It has been somewhat manic though, helping to organise a show of 25 people’s works and overwhelming in logistics and emails. Our studio manager is incredible.

In terms of CBA there is a fantastic group effort. we utilise all our skills and education and contribute to the lot of the exhibition. It is very satsifying and exciting.

I am learning. I am part of something.

Friday, November 13, 2009

Exhibition Titles




I have been contemplating a title for my show in December 8-18th with Julian Hartnoll. Julianhartnoll.com

I have decided on

I AM YOURS

There are a few reasons;

Firstly it is a title that is provocative and intimate

Secondly the buildings I choose to paint are public or community buildings. They are shaped by society, by the people who use them and they become part of the narrative of that building. Their lives are interwoven to that building. In some cases the public shape the building through consultation as well.

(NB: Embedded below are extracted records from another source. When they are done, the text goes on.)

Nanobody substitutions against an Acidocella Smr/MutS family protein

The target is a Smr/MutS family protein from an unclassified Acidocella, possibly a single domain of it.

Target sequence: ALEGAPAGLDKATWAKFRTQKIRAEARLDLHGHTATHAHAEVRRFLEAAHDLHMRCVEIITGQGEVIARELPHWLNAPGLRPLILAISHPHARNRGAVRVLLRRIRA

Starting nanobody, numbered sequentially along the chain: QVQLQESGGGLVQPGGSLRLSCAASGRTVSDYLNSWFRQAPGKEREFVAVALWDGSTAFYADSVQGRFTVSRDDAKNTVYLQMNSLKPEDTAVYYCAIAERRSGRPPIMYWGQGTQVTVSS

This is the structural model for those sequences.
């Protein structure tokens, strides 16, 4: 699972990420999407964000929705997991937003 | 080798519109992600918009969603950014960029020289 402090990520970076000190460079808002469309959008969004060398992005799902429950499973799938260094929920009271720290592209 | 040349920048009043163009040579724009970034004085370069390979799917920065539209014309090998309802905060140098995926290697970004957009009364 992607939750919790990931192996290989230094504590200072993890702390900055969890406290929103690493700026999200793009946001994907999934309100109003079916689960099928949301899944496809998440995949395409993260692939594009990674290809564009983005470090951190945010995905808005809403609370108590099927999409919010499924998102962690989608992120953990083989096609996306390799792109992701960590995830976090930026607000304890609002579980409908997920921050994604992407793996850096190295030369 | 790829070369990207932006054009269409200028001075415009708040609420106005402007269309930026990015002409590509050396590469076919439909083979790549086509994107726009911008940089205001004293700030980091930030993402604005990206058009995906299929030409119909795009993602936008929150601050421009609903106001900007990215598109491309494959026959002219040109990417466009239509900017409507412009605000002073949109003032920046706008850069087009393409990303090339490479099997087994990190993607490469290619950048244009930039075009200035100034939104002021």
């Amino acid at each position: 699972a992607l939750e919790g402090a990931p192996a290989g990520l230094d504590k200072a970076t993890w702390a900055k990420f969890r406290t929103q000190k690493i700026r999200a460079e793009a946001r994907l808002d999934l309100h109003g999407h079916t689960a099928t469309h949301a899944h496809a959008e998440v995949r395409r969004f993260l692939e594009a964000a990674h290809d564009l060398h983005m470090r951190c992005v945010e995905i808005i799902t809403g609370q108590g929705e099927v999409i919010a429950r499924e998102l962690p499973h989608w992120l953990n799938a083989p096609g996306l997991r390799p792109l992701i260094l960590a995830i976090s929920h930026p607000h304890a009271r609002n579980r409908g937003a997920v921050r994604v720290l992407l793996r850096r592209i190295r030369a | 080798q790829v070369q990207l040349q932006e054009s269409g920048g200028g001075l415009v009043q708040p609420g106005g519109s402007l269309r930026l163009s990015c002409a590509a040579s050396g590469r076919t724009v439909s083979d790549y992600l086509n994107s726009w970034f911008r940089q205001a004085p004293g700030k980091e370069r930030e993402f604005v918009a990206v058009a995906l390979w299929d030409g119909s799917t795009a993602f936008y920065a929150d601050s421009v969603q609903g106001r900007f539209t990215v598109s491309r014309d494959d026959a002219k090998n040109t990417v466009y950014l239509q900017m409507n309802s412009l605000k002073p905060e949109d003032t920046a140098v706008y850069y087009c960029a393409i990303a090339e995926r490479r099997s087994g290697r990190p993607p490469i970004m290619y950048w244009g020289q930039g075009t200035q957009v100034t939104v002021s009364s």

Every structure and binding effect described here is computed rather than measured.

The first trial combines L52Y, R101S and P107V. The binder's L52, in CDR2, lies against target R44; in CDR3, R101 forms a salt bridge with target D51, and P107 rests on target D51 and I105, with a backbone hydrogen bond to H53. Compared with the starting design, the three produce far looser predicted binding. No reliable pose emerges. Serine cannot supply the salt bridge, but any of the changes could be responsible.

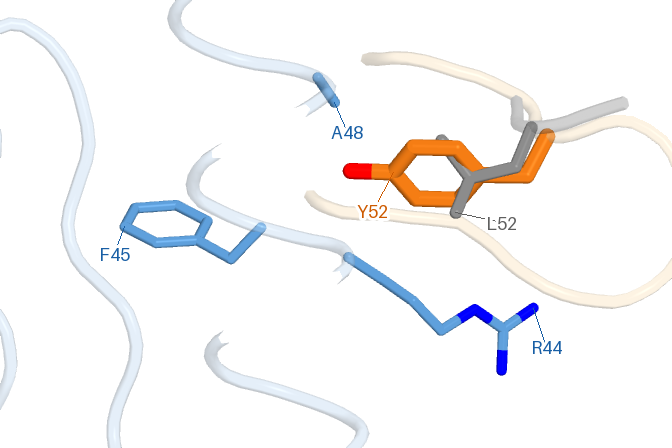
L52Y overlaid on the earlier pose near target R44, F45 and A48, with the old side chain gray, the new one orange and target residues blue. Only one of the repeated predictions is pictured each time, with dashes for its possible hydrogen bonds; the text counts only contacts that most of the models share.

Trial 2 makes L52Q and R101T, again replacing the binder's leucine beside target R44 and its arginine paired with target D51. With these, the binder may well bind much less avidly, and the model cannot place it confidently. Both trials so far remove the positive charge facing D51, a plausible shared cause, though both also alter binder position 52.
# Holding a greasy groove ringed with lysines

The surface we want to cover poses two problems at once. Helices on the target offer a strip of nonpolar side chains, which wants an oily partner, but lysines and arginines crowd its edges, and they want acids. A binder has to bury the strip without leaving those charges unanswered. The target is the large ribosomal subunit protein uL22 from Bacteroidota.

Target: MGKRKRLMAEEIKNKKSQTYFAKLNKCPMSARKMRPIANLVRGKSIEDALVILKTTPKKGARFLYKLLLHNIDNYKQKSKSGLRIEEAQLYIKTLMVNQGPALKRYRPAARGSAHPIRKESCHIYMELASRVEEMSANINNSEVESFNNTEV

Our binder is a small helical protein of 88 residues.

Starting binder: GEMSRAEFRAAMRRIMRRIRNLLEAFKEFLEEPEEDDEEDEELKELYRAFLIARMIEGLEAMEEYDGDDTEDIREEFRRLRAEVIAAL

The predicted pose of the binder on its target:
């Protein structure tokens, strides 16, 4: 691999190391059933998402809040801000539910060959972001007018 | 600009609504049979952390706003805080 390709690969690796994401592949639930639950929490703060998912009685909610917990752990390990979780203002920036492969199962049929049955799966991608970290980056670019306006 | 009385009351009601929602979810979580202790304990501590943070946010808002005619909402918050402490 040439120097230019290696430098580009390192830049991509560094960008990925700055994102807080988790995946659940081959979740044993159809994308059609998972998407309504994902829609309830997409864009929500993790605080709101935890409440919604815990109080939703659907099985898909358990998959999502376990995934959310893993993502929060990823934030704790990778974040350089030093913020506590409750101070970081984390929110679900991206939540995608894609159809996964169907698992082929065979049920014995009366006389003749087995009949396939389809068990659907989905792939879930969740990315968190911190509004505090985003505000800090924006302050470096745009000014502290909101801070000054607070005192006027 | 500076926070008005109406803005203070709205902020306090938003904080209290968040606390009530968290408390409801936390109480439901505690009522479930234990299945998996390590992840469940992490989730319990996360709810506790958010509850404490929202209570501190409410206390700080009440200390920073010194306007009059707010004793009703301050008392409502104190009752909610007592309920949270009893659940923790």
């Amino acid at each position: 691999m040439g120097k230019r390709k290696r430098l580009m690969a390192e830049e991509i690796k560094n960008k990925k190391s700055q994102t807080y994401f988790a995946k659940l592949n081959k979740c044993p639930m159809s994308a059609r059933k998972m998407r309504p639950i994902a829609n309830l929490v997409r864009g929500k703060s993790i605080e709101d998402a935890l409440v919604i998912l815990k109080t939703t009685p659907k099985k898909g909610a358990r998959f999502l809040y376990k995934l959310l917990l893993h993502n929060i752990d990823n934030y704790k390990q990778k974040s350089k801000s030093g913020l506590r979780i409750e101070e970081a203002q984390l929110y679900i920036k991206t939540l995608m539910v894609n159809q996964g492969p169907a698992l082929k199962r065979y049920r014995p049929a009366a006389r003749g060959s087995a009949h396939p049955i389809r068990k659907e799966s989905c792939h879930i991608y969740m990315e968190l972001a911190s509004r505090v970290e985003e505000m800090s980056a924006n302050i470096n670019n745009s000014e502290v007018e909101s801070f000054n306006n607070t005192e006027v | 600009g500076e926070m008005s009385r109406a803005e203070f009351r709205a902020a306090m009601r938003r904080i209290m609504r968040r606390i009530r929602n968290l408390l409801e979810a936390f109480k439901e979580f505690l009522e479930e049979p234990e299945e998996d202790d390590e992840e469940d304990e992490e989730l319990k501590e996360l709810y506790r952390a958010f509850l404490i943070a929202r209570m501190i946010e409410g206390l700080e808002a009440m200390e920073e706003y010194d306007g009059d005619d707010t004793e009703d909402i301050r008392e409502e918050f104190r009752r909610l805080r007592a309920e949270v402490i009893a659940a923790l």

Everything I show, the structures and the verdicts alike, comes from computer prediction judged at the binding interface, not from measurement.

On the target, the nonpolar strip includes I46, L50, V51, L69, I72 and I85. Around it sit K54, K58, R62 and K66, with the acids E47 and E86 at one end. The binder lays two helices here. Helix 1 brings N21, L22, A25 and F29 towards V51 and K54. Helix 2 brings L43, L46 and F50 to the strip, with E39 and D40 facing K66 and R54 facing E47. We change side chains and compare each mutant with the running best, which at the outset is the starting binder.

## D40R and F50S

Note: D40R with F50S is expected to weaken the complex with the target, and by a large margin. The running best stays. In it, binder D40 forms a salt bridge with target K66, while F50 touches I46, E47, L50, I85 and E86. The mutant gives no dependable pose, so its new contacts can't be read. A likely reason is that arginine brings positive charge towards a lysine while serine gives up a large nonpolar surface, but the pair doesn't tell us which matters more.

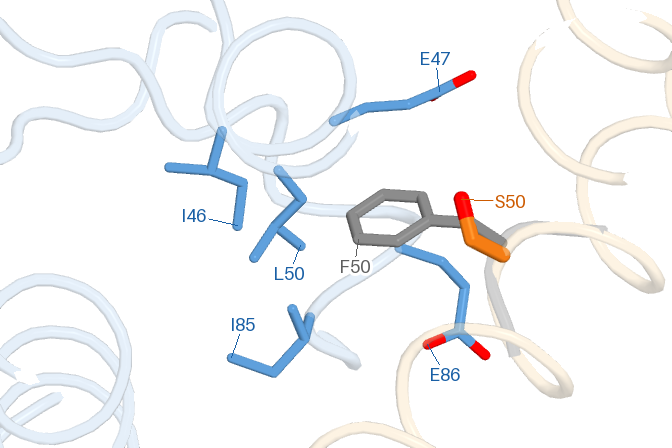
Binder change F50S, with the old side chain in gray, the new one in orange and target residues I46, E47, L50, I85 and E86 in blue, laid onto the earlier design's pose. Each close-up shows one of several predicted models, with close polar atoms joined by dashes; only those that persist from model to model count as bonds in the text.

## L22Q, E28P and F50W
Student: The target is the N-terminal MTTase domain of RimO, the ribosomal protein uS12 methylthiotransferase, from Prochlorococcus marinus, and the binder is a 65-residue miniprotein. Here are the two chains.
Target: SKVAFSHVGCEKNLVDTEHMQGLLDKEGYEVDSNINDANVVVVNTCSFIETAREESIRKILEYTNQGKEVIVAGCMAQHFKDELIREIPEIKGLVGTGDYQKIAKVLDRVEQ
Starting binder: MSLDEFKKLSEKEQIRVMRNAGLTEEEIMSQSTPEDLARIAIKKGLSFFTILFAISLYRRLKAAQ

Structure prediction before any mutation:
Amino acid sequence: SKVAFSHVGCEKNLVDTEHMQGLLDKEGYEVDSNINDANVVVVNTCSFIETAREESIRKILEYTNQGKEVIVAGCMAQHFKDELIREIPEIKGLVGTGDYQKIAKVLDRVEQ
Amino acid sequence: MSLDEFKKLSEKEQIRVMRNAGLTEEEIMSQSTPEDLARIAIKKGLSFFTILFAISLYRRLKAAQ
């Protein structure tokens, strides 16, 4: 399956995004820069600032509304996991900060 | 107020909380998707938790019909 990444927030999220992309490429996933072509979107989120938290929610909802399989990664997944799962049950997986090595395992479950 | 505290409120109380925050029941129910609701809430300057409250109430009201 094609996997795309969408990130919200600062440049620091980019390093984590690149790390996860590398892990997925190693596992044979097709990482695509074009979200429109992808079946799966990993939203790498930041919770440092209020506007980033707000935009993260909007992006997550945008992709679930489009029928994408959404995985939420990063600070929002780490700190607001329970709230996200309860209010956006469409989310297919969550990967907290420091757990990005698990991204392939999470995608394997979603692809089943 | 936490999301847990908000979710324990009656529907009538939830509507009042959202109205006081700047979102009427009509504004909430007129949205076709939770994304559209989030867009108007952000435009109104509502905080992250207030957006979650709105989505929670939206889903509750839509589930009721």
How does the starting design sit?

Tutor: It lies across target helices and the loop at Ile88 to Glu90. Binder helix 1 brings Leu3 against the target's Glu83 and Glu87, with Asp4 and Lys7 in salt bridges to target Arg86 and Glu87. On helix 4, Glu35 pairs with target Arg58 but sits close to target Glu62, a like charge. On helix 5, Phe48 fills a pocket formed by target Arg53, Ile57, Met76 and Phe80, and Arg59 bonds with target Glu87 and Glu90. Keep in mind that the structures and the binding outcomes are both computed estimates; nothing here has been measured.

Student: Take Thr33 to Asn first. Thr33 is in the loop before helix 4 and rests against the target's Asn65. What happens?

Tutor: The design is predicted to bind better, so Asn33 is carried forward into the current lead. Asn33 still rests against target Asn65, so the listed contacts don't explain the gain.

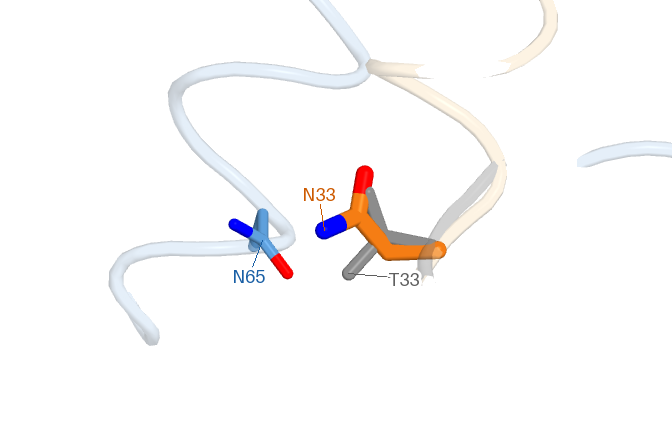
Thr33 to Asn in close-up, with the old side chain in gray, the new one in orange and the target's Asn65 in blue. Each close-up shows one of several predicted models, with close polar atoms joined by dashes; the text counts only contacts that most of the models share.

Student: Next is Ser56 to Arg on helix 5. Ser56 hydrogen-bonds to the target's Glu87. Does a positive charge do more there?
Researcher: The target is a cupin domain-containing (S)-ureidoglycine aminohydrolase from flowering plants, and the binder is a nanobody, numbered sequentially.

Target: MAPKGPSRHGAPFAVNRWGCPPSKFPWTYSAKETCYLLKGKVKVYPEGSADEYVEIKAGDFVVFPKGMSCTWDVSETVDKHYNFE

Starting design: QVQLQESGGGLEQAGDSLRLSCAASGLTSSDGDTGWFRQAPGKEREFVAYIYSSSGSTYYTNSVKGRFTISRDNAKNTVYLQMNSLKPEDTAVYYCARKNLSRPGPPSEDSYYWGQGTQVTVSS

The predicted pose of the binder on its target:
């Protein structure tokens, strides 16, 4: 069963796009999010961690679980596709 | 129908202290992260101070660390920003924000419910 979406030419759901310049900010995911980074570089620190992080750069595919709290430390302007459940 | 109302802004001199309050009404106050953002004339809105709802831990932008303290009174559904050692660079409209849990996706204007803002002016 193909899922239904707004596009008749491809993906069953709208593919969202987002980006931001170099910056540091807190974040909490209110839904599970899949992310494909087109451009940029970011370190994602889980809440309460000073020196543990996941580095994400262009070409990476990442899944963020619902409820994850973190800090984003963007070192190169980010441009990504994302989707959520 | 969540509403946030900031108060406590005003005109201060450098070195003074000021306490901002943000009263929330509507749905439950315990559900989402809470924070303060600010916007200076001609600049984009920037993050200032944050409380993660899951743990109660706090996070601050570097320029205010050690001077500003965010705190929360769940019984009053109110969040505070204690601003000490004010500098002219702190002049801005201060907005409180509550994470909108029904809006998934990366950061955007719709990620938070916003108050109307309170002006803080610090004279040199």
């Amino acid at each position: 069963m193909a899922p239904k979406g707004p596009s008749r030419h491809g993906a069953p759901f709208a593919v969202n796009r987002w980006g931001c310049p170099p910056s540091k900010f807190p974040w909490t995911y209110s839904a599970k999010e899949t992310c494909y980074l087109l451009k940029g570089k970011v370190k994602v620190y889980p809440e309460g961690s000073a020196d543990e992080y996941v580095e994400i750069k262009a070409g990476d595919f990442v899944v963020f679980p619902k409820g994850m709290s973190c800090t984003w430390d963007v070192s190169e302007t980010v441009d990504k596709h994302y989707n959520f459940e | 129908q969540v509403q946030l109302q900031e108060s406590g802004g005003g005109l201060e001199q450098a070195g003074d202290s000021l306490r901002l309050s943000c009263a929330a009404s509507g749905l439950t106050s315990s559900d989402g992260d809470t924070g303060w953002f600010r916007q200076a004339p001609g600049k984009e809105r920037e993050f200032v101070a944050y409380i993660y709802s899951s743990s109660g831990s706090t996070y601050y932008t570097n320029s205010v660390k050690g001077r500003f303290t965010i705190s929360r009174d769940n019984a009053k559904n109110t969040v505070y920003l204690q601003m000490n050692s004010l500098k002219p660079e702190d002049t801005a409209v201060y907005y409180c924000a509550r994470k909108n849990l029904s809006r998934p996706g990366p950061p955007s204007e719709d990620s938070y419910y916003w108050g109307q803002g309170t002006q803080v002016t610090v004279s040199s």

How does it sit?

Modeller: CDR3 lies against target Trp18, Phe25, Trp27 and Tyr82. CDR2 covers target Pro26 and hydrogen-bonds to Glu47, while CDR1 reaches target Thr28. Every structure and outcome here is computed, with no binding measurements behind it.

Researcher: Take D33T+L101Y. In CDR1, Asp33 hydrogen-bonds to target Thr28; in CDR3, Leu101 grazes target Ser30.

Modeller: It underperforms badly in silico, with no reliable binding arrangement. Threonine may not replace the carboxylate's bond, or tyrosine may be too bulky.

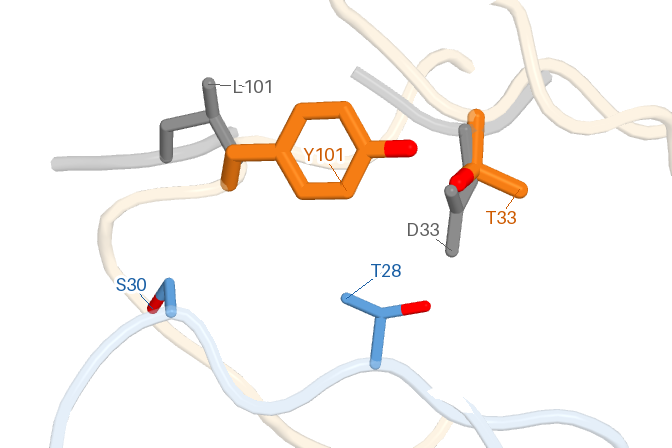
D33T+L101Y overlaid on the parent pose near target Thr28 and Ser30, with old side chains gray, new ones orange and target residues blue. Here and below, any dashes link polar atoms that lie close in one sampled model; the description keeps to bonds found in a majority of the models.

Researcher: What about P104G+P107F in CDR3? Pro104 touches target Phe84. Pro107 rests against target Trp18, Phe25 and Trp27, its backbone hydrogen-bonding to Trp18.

Louise Bourgeois once said ‘Art is all about seduction’ and this title references that powerful statement. Through our work we seek to seduce, we, artists, also put ourselves in a vulnerable position putting our works on display, to be celebrated perhaps in some way or to be rejected or ignored…. We are fragile. Through my own work I feel I give something of my soul to the audience- a fraction of a world I see and source, even though it is also more complex than just this alone it is certainly part of it.. My own stories and other people’s stories become inextricably interwoven.

Julian has a small gallery in St James’ London and wants some small ‘masterpieces’ from me. The biggest painting shall be 30x40cm or so- hence the intimacy as well. Small works has been something that has worked very successfully in the past in terms of progress and experimentation. Working small lets me try out ideas and compositions quickly…or that’s the plan……

Here is what Julian wrote
‘These little pictures by Rosalind Davis work on several levels -technically they are intriguing because where one would expect brush strokes there are stitches; the subjects, more often fifties buidings observed from a picturesque perspective, question the absence of people and what might have happened; and in the title of this exhibition "I am yours" the artist implies some suggestion of a glimpse of herself.’ Julian Hartnoll

Blog 2. I am part of Something.....



I am part of something…..

In my first blog on A-N I was moving towards an exhibition at John Jones in their projection space. The blog had a natural conclusion. I have though been missing the blogging process, the self- reflecting nature, the writing...the conversations and interaction with you. I also found out that few people even enjoyed reading what I wrote and I am sucker for flattery! So here I begin again...its nice to be here.
I feel I am part of something.....an arts community, a network. One that I have fought for, cajoled and persuaded people to join or to allow me to join. I now have a handful of wonderful arts mentors and people I can speak to about painting and this complex world of art.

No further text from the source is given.